PROBLEM DETAILS ▸ The records follow. Print, word for word, the first line through the "Predicted starting complex, target" line.

DATA EXTRACTS ▸
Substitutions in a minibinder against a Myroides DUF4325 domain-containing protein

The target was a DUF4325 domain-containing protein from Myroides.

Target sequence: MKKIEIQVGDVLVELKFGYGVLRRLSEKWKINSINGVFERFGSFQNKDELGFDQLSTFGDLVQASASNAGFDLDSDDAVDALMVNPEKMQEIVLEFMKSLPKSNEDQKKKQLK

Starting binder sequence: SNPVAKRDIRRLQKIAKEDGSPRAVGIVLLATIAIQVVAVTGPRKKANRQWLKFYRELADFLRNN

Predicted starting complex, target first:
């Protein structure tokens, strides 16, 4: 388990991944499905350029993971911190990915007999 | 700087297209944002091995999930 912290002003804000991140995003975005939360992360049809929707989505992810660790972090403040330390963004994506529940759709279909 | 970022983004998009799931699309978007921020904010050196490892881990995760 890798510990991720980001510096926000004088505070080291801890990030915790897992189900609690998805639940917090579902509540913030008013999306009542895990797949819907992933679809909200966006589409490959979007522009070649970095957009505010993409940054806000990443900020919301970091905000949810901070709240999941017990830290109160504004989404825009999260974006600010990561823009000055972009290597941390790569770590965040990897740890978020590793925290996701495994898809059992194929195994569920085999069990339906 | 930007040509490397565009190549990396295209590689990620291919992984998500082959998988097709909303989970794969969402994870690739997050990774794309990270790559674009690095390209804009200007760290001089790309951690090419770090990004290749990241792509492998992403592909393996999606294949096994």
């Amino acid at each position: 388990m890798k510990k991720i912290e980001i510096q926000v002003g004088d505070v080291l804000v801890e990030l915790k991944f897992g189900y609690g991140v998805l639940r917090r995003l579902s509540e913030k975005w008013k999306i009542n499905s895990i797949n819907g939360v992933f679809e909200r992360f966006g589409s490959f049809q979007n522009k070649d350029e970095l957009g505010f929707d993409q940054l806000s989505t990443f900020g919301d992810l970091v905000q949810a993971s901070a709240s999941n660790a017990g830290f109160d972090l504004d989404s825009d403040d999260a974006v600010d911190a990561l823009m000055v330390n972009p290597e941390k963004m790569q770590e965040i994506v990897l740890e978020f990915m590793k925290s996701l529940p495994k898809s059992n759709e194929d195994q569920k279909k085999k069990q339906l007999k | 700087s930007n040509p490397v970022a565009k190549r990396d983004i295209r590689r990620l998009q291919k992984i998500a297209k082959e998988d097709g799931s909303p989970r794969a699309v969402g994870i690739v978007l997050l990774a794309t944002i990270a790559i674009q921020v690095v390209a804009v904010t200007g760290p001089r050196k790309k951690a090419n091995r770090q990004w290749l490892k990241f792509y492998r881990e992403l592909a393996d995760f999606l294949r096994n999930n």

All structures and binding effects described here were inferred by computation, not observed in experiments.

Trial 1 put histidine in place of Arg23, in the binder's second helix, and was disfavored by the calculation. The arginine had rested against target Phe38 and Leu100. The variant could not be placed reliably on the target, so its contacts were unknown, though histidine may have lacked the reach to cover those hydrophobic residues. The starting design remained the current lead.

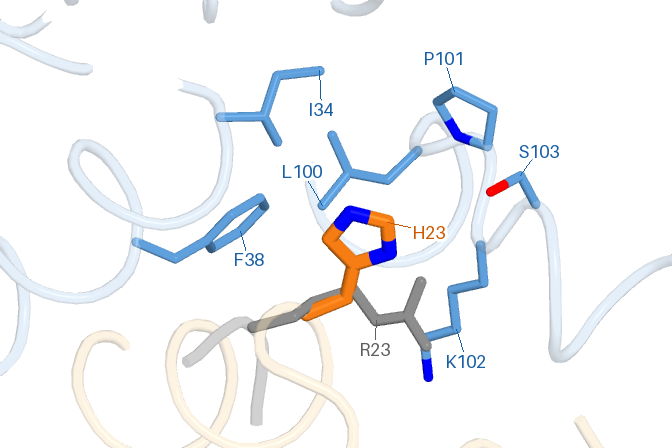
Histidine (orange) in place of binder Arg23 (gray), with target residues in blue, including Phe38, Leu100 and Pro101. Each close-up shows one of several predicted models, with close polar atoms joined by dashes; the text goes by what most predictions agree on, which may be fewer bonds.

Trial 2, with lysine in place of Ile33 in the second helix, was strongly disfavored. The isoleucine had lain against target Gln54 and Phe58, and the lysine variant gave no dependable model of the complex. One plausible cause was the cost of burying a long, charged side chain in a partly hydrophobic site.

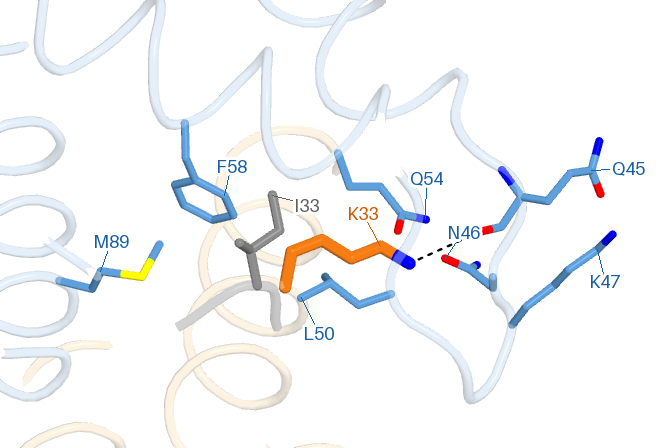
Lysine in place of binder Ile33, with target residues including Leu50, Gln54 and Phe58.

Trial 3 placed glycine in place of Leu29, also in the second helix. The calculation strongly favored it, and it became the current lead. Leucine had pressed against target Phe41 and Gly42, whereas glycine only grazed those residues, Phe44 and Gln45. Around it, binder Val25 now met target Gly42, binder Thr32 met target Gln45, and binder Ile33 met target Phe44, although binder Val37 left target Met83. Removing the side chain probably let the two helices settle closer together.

RESULT ▸
Substitutions in a minibinder against a Myroides DUF4325 domain-containing protein

The target was a DUF4325 domain-containing protein from Myroides.

Target sequence: MKKIEIQVGDVLVELKFGYGVLRRLSEKWKINSINGVFERFGSFQNKDELGFDQLSTFGDLVQASASNAGFDLDSDDAVDALMVNPEKMQEIVLEFMKSLPKSNEDQKKKQLK

Starting binder sequence: SNPVAKRDIRRLQKIAKEDGSPRAVGIVLLATIAIQVVAVTGPRKKANRQWLKFYRELADFLRNN

Predicted starting complex, target first:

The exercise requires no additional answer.